Currently my workout regimen includes: 2 runs/week–with each run being 10-13 miles. Sometimes a shorter distance if I am doing a high incline run but usually around 3-4 hours/week running; 2-3 swims/week ranging from 2500-3500 meters and 1 (occasionally 2) power ride spinning classes per week.  I use my swims as sort of a recovery day from my runs and rides and vice versa. I went to a 2 run/week regimen because I think I needed more recovery time. I will sometimes do a session on an elliptical rather than a 3rd swim, 2nd bike or 3rd run.

I am 5′ 10″ with a large frame and about 190.  I had gotten my weight down to around 170 on a keto type diet but fell off the wagon and had to stop running for a while after my PF tear. I recently started a No sugar no grain regimen and seem to be loosing weight (and much to my wife’s joy, seem to be a lot less flatulent) ;.).

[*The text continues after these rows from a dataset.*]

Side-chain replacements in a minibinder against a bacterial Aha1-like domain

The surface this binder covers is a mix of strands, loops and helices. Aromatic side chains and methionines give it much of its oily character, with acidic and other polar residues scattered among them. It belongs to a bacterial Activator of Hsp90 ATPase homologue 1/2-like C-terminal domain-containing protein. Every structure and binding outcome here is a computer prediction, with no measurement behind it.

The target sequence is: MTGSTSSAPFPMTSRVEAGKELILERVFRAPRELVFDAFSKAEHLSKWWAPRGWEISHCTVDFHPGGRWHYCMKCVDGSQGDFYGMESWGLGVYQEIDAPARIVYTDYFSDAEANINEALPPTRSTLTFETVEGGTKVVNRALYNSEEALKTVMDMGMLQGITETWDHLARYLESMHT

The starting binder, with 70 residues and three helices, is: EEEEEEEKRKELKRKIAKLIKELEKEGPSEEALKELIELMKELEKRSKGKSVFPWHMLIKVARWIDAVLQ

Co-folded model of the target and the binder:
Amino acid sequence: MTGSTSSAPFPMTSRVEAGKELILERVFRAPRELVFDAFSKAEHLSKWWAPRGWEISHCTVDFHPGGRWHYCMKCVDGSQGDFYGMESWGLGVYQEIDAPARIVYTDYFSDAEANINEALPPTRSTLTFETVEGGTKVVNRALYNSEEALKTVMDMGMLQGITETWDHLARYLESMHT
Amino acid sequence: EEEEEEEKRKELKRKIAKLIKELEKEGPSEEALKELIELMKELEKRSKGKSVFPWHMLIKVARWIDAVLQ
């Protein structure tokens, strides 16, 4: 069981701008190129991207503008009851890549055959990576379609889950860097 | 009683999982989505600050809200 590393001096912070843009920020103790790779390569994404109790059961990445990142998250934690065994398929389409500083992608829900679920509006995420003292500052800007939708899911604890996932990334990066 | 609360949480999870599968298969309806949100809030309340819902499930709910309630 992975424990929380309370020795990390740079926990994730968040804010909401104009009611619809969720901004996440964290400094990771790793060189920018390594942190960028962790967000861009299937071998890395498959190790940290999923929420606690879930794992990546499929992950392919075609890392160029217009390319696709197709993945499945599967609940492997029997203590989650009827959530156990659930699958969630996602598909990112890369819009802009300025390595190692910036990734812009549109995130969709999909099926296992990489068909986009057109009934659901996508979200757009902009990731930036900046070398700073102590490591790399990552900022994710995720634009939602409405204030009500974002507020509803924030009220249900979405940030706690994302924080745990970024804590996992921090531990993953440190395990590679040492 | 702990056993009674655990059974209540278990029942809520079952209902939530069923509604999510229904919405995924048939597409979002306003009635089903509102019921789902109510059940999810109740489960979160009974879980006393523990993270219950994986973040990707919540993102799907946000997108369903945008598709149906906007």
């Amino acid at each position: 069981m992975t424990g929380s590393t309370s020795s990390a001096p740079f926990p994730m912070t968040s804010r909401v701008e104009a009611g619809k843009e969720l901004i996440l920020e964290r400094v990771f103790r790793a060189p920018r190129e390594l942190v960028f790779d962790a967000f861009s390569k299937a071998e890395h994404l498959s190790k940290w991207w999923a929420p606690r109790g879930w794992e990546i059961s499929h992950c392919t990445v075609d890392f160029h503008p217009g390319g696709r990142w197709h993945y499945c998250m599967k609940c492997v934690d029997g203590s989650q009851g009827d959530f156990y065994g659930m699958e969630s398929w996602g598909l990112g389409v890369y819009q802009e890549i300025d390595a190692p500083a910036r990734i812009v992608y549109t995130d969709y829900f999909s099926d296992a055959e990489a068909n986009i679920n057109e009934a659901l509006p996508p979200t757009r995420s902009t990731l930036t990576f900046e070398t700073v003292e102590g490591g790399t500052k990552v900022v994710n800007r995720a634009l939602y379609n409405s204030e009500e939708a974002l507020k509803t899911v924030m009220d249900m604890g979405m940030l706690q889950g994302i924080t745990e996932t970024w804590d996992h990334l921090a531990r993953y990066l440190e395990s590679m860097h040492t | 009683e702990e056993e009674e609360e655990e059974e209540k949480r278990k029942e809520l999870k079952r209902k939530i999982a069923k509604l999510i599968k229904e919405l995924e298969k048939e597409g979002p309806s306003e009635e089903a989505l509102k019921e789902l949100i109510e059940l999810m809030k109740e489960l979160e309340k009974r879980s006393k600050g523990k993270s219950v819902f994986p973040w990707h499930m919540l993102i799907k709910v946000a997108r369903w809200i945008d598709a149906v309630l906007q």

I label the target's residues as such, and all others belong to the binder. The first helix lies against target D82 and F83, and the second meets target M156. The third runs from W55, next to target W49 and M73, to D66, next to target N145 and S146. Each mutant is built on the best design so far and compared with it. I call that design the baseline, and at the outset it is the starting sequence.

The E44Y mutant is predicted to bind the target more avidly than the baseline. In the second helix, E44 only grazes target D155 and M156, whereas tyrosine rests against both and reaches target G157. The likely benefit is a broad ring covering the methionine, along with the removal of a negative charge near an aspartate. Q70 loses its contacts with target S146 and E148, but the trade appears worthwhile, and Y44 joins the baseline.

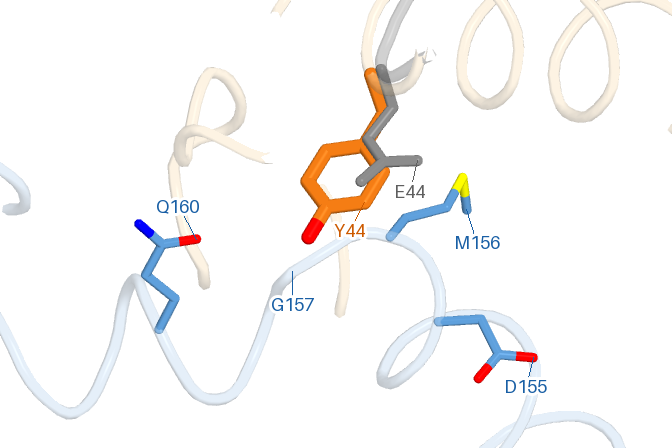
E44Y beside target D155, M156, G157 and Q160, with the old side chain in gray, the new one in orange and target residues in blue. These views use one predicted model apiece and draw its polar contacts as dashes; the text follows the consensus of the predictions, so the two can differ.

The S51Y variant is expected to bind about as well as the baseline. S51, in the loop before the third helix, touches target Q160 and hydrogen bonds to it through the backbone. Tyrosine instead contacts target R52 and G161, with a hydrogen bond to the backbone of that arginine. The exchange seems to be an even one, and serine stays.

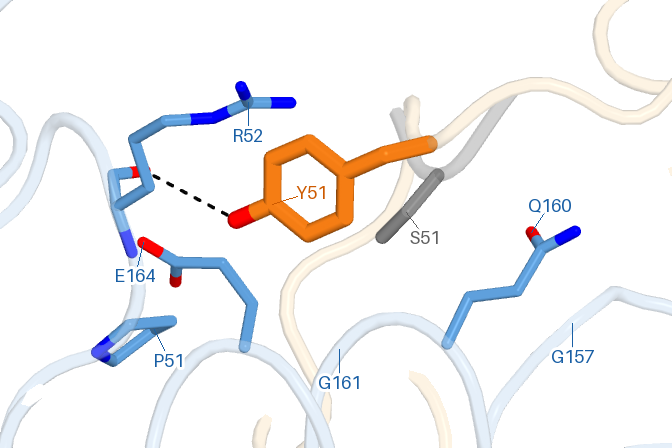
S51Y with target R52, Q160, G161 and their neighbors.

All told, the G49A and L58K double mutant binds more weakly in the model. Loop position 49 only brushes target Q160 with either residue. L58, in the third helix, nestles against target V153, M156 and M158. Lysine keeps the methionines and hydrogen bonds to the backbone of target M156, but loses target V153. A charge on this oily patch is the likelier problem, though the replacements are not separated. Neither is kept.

My current goals are to start running 1/2 marathons again and perhaps entering a 1/2 iron man towards the end of this year.

My questions are:

1) Does max HR as measured by a stress test have any bearing on what my MAF should be?  A recent stress test had my max HR at 179 which is about 10 above predicted max HR according to 220-age formula.  I imagine (or would like to believe) that a higher than predicted HR is a sign of a lower physiological age. If this is so, should I be adding to my MAF based on my higher than predicted max HR?

2) While swimming, would I use the same HR for MAF or decrease it by some specific #.

3) When I do my next 1/2 marathon, what kind of HR should I shot for during the race?  10 beats above, 15? How can I predict expected finishing time for that distance with my MAF pace?

The Coaches Say…

  • MAF is about fat burning, so the test to do is a metabolic efficiency test to gauge where your crossover point is.
  • Max heart rate lines up more with zone based approach to training.
  • See past episodes on adjusting MAF heart rate.
  • 220 formula is garbage…
  • Don’t use HR for swim. It’s too difficult to track, and not useful in practice. Use swimming as a time to work on perceived effort.
  • Use HR for the first half of the race to make sure you aren’t going too hard. After that, you can probably scrap it and try to sustain your goal pace.
  • Use simulation workouts to judge what your goal HR and pace should be on race day. Set realistic goals!
  • Using HR and pace on race day is counterproductive, because they conflict. Your best bet is to start 10-20 seconds slower than you intend to go, see how you feel, keep the HR 10-20 beats above MAF for the first half, then, if you’re feeling good, give it your all for the second half.